Dataset extract below:
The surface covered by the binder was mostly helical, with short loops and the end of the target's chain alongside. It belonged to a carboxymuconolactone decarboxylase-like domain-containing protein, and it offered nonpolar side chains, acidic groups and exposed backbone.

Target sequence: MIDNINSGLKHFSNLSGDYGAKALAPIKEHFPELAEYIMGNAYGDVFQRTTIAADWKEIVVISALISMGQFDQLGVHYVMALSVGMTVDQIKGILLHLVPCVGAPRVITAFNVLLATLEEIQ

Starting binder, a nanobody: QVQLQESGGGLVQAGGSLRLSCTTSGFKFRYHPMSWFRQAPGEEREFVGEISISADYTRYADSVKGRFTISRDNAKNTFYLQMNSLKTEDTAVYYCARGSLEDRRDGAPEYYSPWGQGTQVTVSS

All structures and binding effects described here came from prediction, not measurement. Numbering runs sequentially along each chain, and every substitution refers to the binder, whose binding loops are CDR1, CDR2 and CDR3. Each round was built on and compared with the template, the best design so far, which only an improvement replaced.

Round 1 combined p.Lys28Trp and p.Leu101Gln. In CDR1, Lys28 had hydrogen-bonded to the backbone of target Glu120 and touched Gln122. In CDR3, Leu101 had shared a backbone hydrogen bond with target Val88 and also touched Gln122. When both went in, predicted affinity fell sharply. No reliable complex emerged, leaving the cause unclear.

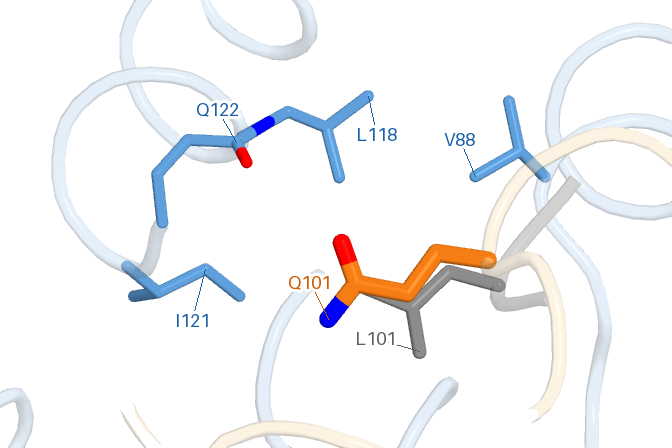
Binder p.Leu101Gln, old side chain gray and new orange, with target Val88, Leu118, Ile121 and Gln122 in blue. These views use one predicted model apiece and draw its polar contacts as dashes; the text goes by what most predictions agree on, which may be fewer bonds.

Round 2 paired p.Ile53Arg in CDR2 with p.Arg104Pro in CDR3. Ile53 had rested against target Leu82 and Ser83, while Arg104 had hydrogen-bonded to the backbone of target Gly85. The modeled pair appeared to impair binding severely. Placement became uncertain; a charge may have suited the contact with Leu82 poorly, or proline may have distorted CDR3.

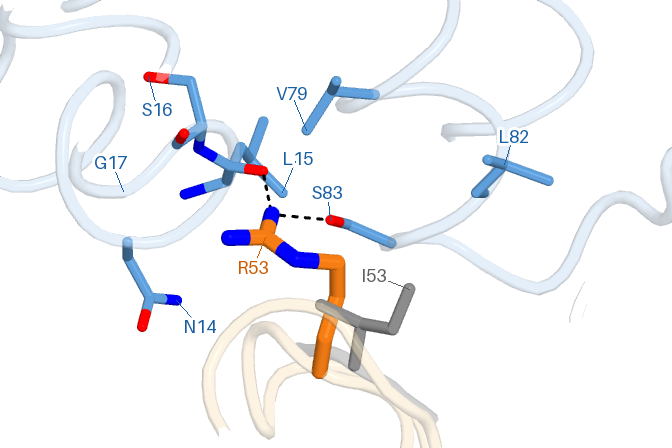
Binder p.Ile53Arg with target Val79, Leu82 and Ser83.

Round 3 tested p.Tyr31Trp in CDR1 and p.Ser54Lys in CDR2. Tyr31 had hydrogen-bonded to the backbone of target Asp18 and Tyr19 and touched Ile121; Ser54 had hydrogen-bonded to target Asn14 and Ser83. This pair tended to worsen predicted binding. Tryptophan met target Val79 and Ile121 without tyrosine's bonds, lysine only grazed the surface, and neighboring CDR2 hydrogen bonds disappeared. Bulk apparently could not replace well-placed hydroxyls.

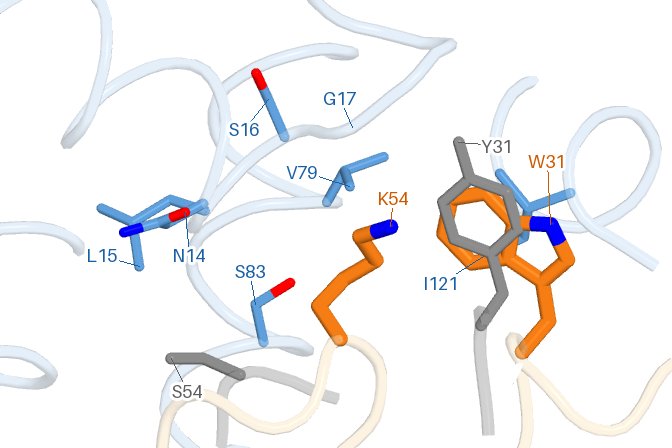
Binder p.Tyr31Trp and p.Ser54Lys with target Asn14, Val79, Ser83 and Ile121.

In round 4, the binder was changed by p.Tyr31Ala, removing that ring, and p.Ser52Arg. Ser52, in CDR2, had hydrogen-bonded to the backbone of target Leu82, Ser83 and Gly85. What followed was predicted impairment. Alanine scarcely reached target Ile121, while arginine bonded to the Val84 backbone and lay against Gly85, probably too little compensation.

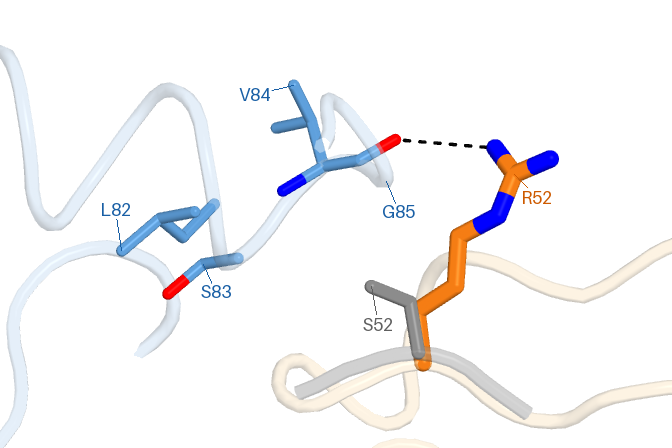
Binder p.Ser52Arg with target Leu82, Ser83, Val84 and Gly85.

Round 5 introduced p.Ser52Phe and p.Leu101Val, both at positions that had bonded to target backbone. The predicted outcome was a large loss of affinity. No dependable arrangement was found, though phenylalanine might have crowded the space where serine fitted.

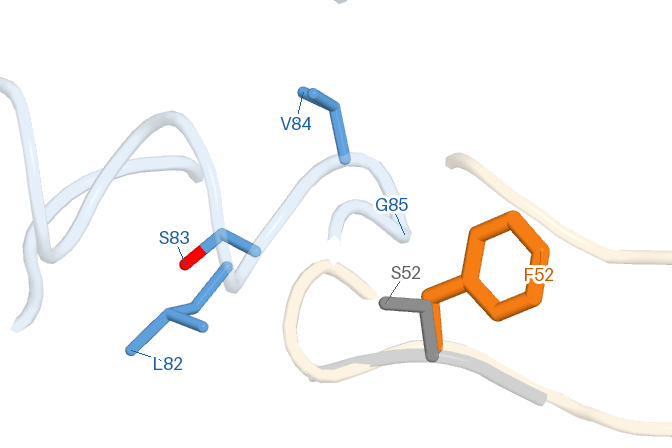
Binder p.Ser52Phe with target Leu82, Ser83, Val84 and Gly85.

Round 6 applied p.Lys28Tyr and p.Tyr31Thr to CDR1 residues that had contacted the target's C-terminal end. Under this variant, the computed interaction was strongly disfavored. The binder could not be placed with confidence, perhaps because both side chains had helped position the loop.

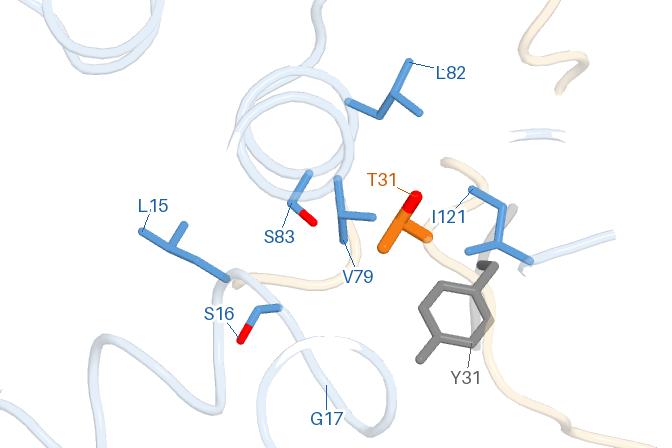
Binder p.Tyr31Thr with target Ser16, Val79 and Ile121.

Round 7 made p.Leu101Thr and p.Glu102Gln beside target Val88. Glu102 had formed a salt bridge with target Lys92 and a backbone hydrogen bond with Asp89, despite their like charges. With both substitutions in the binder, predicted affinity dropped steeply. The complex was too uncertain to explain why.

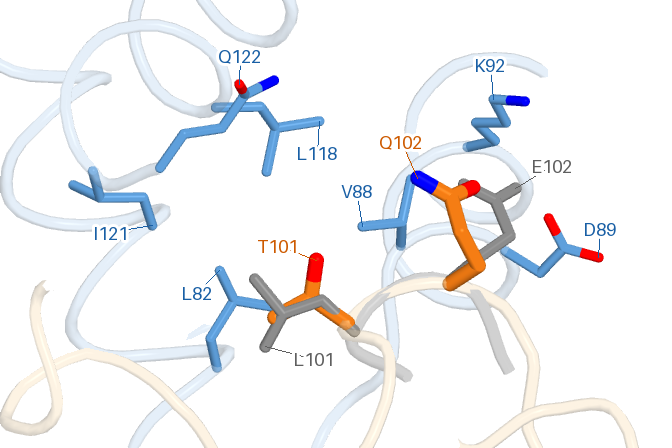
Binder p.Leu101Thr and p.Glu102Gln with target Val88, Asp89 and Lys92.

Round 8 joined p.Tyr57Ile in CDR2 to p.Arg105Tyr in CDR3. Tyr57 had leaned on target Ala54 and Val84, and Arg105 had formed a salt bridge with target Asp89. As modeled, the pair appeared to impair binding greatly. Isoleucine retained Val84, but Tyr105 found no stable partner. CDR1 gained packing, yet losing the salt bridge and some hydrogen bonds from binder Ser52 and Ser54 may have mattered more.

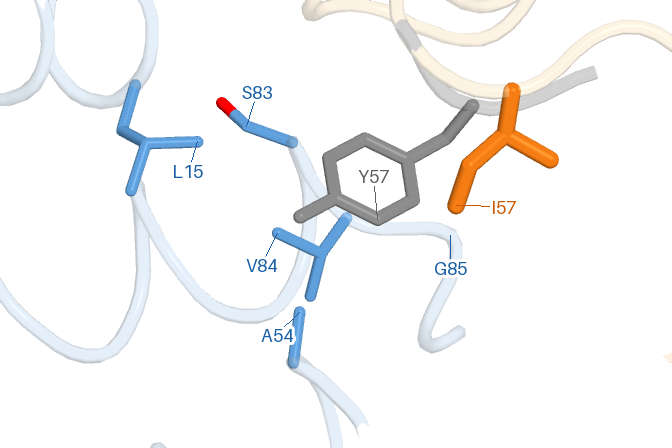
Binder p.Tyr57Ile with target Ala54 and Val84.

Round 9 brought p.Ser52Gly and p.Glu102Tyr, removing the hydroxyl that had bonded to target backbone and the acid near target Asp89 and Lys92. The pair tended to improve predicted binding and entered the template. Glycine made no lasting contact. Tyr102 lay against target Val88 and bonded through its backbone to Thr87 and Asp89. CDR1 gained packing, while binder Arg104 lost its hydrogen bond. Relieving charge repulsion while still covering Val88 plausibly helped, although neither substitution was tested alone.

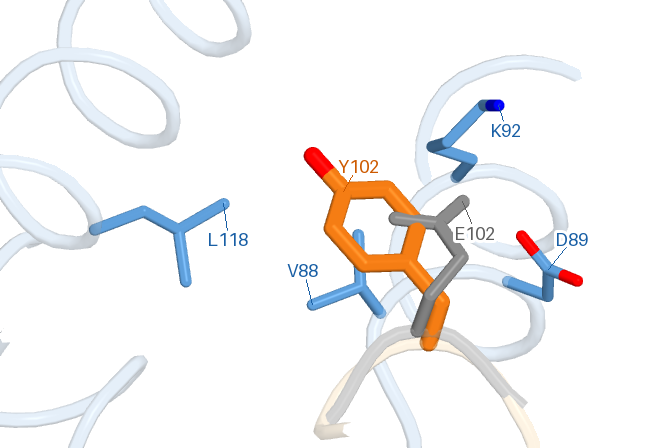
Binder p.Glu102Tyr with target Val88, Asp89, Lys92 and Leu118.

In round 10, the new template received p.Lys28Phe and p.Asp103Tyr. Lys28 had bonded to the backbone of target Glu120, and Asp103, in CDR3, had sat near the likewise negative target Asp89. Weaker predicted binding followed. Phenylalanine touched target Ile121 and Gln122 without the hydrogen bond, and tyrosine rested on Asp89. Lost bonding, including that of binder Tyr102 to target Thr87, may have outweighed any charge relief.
End of Dataset extract.
▸ **About this exercise**: Reproduce, exactly and only, the lines of the records above starting at the line with "Round 7 made" and ending at the line with "Binder p.Leu101Thr and", both included. Leave every picture out.

▸ **Response below**:
Round 7 made p.Leu101Thr and p.Glu102Gln beside target Val88. Glu102 had formed a salt bridge with target Lys92 and a backbone hydrogen bond with Asp89, despite their like charges. With both substitutions in the binder, predicted affinity dropped steeply. The complex was too uncertain to explain why.

Binder p.Leu101Thr and p.Glu102Gln with target Val88, Asp89 and Lys92.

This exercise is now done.